What to do: Exact wording is needed for every line from the one holding "The binder's loop" to the end of the records below; write those lines out and omit the pictures.

Data extracted from a collection:

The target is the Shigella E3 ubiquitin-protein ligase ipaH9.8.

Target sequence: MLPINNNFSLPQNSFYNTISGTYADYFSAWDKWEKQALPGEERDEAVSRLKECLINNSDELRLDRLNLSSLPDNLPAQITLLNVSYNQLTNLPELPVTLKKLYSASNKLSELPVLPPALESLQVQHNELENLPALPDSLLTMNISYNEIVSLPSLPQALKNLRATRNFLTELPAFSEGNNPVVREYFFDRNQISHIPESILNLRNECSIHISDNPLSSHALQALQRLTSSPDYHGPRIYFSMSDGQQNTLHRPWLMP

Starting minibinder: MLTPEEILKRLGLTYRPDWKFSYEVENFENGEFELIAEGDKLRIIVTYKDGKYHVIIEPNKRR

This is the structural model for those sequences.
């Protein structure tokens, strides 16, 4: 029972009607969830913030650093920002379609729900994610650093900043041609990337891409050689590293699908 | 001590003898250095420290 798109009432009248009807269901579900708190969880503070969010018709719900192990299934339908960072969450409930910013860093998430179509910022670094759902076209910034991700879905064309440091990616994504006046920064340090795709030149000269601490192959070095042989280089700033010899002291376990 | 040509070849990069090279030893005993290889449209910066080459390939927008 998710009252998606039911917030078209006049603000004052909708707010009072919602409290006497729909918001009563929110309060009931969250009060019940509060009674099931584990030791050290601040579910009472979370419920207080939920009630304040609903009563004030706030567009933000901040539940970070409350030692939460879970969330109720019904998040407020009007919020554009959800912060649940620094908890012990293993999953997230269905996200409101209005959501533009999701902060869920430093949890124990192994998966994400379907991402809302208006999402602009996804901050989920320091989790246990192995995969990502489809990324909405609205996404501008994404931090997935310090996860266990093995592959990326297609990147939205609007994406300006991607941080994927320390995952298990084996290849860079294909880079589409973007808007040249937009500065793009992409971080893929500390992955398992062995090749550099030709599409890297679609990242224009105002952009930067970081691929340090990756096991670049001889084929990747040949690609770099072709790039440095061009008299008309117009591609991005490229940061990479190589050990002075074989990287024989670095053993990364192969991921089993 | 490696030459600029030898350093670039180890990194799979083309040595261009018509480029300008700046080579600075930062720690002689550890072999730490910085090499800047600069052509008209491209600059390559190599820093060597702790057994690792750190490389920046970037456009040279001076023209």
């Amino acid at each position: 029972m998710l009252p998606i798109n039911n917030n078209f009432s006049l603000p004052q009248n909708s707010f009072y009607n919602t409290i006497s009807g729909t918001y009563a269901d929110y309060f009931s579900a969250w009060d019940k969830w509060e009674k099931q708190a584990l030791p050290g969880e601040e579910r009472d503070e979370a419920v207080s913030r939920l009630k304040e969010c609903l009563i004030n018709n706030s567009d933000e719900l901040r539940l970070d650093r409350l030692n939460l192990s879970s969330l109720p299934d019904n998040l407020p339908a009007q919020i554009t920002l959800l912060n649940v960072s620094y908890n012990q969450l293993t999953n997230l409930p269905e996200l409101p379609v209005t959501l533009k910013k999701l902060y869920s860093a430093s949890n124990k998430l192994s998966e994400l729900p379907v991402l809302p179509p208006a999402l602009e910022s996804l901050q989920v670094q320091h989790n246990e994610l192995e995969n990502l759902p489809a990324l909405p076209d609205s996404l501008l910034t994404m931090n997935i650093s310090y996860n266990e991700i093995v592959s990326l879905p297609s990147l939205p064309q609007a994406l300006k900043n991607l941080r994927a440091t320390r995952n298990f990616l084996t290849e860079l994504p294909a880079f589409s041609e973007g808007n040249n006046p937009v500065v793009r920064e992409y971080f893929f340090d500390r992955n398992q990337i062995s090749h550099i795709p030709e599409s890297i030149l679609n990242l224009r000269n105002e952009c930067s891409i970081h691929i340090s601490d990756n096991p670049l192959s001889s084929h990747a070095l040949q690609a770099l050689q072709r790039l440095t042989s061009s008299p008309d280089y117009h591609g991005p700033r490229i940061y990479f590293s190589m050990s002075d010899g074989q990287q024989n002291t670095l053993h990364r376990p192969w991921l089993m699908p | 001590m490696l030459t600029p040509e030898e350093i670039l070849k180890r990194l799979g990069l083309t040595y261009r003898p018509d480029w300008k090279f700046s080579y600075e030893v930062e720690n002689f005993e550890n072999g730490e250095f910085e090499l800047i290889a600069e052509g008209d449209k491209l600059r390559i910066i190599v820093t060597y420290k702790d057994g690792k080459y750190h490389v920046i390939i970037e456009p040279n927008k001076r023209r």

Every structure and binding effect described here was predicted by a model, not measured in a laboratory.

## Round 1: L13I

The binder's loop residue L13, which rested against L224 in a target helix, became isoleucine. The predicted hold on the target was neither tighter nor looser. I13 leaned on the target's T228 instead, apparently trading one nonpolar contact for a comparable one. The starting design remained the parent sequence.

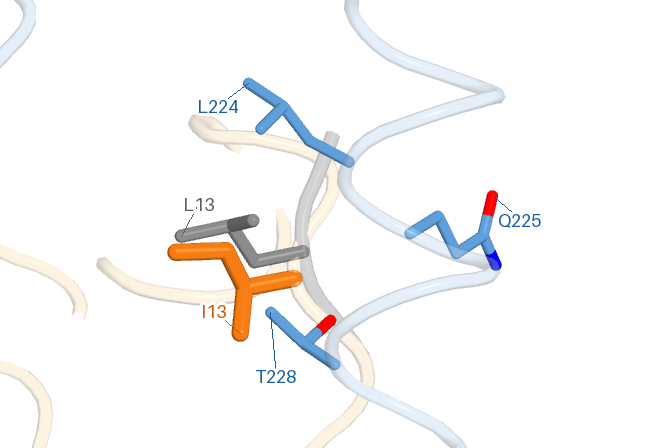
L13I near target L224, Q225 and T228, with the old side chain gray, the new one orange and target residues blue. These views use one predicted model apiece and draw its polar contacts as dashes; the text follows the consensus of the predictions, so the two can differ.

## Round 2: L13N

Solved problem:
The binder's loop residue L13, which rested against L224 in a target helix, became isoleucine. The predicted hold on the target was neither tighter nor looser. I13 leaned on the target's T228 instead, apparently trading one nonpolar contact for a comparable one. The starting design remained the parent sequence.

L13I near target L224, Q225 and T228, with the old side chain gray, the new one orange and target residues blue. These views use one predicted model apiece and draw its polar contacts as dashes; the text follows the consensus of the predictions, so the two can differ.

## Round 2: L13N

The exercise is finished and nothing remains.